Fig. 9.—Profile of the Maderaner thal in Switzerland, to show the staircase arrangement peculiar to recently glaciated valleys. (From Garwood.)

The phenomenon is so common that it markedly affects human life in the Alps. The “landings,” as the French call them, usually afford good pasture ground, while those which lie at no great elevation can be cultivated. Further, as the ground is level there is room for houses or even for a considerable village. The intervening region or step is too rocky to give level ground for human habitations or for pasture and cultivation. Where the river has had time to cut a gorge, the road must leave the stream, and can often be constructed only with difficulty. The result is that an Alpine valley often consists of a chain of villages, linked together by a difficult mule track or path. The abundant water-power, however, makes mechanical traction relatively easy, and we have sometimes the curious condition that a mule track is replaced by a railway, without the intervention of a road fit for wheeled traffic.

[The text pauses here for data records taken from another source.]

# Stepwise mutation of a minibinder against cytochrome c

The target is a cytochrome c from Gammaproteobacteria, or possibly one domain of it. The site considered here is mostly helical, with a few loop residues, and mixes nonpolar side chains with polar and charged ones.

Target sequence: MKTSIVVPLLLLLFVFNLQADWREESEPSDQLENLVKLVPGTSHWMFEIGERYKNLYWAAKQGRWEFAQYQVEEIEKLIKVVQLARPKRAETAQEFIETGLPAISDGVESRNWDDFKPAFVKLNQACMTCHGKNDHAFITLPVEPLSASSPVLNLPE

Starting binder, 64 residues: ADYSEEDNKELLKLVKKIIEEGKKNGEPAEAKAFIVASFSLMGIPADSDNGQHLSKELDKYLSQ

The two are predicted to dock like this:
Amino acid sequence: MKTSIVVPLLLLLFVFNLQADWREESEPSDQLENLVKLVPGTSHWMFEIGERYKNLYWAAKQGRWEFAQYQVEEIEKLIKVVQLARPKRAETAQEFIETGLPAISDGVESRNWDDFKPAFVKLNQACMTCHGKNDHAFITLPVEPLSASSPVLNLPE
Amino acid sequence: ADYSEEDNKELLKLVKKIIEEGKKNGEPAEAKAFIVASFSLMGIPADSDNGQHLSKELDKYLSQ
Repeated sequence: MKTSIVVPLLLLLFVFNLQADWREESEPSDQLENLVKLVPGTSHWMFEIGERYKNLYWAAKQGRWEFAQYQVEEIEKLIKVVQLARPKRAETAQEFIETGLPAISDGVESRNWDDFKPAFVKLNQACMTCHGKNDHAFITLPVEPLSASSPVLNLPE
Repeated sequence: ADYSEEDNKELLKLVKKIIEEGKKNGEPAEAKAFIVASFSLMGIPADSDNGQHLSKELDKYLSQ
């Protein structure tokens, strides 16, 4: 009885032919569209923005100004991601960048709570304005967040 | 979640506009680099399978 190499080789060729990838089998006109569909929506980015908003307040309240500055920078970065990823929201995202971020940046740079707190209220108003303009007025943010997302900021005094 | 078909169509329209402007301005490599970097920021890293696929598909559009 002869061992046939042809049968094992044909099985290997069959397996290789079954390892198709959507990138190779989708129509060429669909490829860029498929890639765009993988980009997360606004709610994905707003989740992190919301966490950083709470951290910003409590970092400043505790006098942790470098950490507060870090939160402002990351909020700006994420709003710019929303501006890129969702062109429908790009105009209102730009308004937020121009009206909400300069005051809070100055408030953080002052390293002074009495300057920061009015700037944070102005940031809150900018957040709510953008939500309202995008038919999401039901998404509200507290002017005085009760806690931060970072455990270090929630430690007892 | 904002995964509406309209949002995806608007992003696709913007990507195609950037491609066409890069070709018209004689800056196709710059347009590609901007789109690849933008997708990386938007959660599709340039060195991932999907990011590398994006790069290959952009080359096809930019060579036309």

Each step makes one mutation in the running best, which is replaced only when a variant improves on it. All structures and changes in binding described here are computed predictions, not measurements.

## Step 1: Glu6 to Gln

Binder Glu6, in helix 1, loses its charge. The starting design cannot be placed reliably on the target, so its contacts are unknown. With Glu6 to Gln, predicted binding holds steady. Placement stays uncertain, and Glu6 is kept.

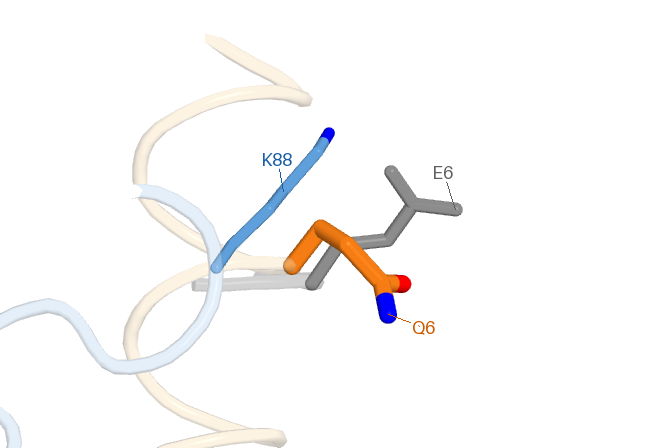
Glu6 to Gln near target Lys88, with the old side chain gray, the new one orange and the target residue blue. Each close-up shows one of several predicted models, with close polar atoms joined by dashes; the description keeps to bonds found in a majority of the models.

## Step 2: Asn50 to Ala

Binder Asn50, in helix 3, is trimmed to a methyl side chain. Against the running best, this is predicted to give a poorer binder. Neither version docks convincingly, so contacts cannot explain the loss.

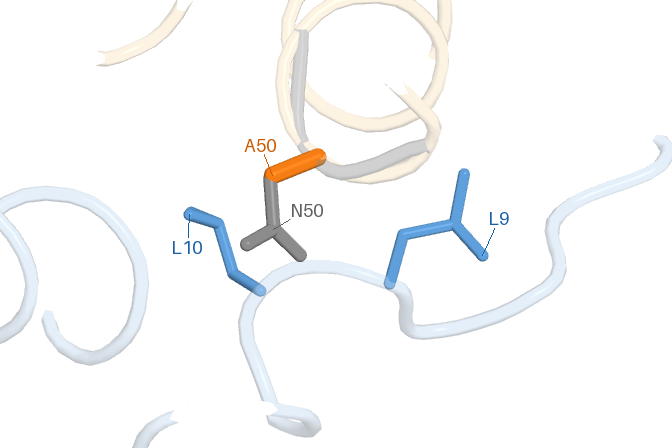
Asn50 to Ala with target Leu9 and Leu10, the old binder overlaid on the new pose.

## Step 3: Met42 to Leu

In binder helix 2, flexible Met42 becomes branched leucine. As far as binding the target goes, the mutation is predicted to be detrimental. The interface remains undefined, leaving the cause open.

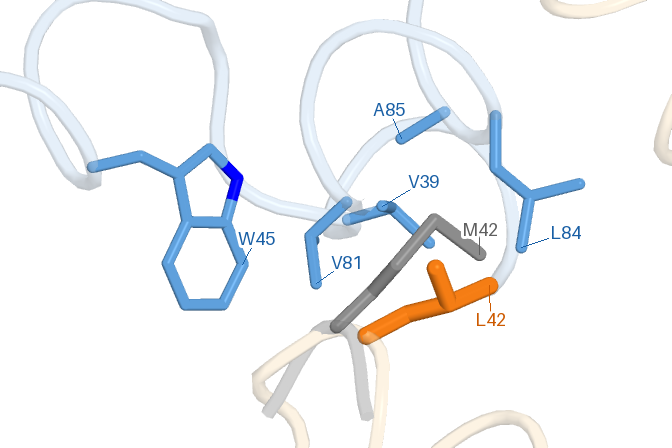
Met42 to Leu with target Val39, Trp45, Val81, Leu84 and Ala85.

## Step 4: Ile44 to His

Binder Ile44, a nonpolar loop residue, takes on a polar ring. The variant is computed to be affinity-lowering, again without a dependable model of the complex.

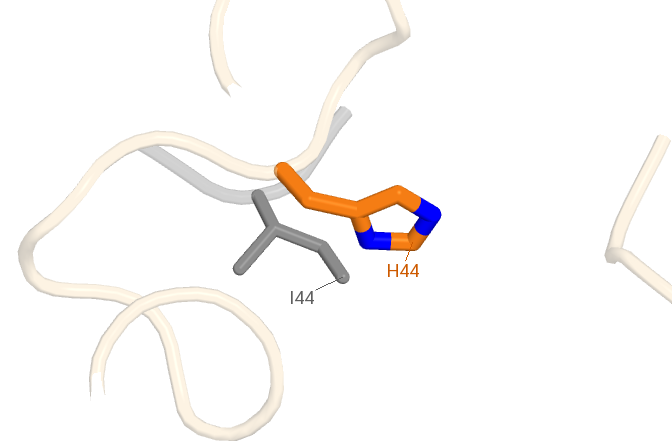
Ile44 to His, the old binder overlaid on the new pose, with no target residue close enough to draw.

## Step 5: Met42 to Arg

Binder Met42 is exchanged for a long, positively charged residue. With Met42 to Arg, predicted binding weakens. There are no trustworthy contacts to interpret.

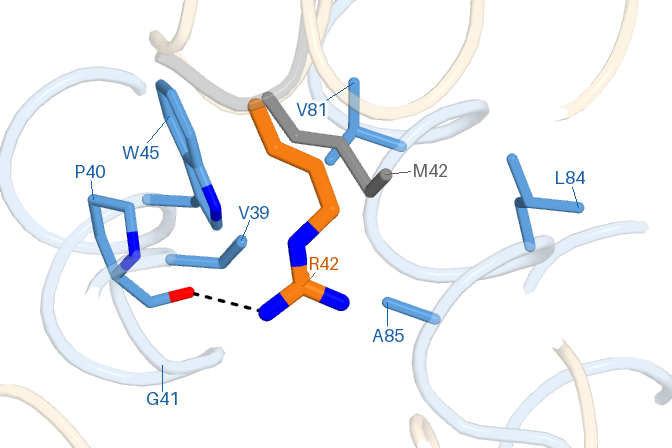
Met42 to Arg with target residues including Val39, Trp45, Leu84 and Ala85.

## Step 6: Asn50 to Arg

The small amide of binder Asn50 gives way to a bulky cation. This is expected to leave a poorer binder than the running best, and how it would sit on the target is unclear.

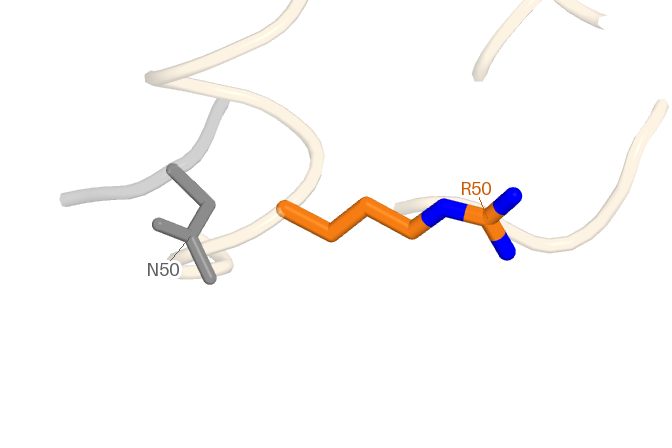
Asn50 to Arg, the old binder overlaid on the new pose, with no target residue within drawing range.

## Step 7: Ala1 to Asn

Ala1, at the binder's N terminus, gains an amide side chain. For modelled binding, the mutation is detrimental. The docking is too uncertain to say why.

We need not stop to discuss the probable cause of this step and stair arrangement, which presents much the same problem as the series of cirques at the head of the valley. It is enough to indicate that according to one group of physical geographers the flat landings are due to the way in which the gradually decreasing glacier protected its bed from erosion, while the torrent which issued from it eroded very rapidly below; according to another school the landings are due to direct glacial erosion. There are other observers, again, who lay especial stress upon the modifications of the erosive powers of running water, due to the presence of the ice. For us it is of interest to notice that, as has been already indicated, the staircase effect occurs also, though on a smaller scale, in the case of mountain streams generally, some of which must be post-glacial in origin. In other words, there seems to be fundamental similarity between the work of ice and of water, the differences being differences of degree rather than of kind, and due largely to the varying fluidity of the two.